Todos os anos, 21,6 mil presos comuns saem antecipadamente das prisões cubanas e entre 2 mil e 3 mil são liberados por indulto presidencial. O volume de presos que entra e sai no sistema anualmente é praticamente o mesmo, mas o rigor é maior com os crimes políticos.
O Código Penal de Cuba tem uma particularidade que permite à ditadura encarcerar quem incomoda com base legal, os "Estados Peligrosos", elencados entre os artigos 72 e 84. Não é preciso ter feito nada para se enquadrar nesses delitos, que rendem de 1 a 4 anos de prisão. Tomemos por exemplo o art. 73.2, "Conduta Antisocial", que significa um "comportamento contrário à moral socialista" que coloca o indivíduo em estado de perigo e de cometer um delito. O que as democracias vêem como uma ficção perigosa em Minority Report é realidade na lei cubana, a possibilidade de prender por "perigo social pré-delitivo", ou seja, risco de delinquir. Estima-se que 11 mil pessoas estejam cumprindo pena em Cuba sem ter cometido nenhum delito.
No relatório dos presos por conduta antisocial, há 8,4 mil pessoas privadas de liberdade por "perigo social pré-delitivo". A cada ano, a estimativa é de novos 3814 condenados pelas mesmas razões, sendo que 2929 perdem a liberdade e 885 recebem penas alternativas como trabalho comunitário ou permanecer sob vigilância policial. Os presos por esses motivos não podem entrar naquela lista de soltura por desencarceramento antecipado, já que o Código Penal Cubano proíbe que a defesa faça esse pedido judicial. Se, nos crimes comuns, trata-se de procedimento corriqueiro, nesses casos depende de determinação prévia do Ministério do Interior.

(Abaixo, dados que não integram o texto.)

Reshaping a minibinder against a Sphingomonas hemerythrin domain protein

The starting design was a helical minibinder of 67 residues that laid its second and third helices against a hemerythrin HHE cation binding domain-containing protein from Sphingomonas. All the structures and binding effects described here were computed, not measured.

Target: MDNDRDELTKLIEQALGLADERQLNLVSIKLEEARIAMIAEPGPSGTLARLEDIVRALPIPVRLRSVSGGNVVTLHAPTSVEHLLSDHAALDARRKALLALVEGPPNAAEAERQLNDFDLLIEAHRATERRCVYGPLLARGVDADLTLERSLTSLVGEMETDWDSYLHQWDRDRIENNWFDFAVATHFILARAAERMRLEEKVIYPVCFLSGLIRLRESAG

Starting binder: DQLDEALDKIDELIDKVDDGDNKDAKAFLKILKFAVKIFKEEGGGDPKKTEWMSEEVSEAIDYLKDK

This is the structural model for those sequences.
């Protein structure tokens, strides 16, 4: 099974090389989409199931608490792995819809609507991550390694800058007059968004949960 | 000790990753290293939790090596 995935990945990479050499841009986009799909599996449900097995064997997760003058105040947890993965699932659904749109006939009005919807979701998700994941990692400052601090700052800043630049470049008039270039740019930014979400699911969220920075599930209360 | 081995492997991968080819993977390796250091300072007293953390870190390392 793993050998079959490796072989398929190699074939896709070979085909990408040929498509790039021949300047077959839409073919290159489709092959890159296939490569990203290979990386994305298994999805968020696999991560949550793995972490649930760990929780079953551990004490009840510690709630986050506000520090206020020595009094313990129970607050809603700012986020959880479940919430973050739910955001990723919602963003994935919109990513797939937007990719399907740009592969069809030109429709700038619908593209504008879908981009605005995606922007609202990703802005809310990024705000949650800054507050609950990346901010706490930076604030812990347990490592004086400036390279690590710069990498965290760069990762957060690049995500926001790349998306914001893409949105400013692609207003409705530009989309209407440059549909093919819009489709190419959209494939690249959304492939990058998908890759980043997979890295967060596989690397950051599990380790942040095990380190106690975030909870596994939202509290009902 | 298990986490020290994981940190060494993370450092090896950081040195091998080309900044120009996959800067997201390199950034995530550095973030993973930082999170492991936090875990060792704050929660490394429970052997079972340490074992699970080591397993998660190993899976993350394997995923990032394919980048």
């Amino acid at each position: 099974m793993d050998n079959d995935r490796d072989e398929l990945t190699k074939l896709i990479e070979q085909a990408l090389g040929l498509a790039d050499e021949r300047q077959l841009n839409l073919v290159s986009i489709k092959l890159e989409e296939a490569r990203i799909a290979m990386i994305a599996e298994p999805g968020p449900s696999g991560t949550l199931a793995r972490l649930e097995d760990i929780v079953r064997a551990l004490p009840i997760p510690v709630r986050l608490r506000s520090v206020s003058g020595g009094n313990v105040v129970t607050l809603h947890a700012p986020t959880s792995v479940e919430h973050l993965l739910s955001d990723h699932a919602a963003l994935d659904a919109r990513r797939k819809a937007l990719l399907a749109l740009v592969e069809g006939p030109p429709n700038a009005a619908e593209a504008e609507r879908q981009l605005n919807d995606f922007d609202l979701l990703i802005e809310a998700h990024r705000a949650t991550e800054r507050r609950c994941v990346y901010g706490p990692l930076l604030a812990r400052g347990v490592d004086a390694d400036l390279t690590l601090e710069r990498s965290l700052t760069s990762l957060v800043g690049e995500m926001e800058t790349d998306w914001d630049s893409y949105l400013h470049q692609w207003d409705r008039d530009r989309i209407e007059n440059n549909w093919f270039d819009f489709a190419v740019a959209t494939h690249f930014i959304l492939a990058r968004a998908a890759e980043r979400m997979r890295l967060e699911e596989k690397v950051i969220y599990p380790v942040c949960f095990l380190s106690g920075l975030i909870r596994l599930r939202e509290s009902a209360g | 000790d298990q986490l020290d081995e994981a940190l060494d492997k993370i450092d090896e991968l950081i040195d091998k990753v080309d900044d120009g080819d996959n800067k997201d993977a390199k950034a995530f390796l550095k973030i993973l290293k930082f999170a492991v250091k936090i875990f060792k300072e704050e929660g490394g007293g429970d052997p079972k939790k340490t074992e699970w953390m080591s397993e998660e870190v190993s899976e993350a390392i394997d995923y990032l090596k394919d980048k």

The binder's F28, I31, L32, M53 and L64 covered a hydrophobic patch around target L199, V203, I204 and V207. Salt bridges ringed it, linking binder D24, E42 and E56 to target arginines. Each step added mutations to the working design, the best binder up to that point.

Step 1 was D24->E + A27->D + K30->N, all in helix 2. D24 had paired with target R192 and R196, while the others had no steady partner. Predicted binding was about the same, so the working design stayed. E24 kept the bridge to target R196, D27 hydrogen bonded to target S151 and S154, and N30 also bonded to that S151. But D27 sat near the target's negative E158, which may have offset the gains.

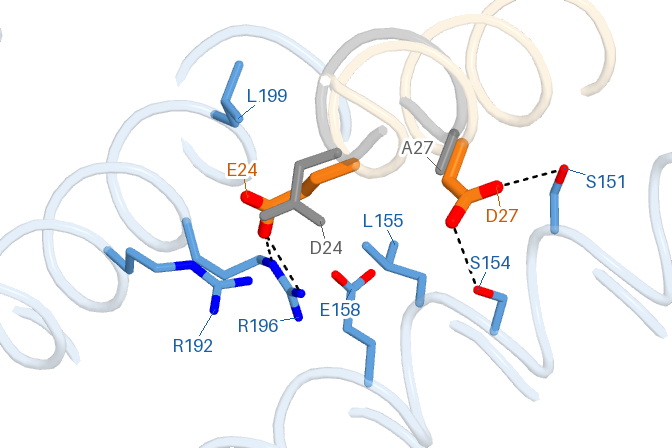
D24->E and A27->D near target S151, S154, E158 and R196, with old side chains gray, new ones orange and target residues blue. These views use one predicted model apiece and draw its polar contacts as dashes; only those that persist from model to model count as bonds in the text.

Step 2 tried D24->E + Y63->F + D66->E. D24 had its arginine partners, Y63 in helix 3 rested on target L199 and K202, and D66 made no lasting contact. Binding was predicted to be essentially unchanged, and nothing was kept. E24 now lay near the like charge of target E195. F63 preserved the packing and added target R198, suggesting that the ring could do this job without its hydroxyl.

A Prisoners Defense reuniu mais de 100 sentenças condenatórias semelhantes a essa, por "Índice de Perigo". O texto é rigorosamente o mesmo em todas e as prisões variam de 1 a 4 anos, sob uma acusação completamente vaga: "Provado que o acusado não tem vínculo laboral, altera a ordem pública e é propenso ao delito associando-se com pessoas similares. Não pertence a nenhuma organização de massas, pratica o assédio ao turismo, etc. , razão pela qual este tribunal aplica a pena de prisão".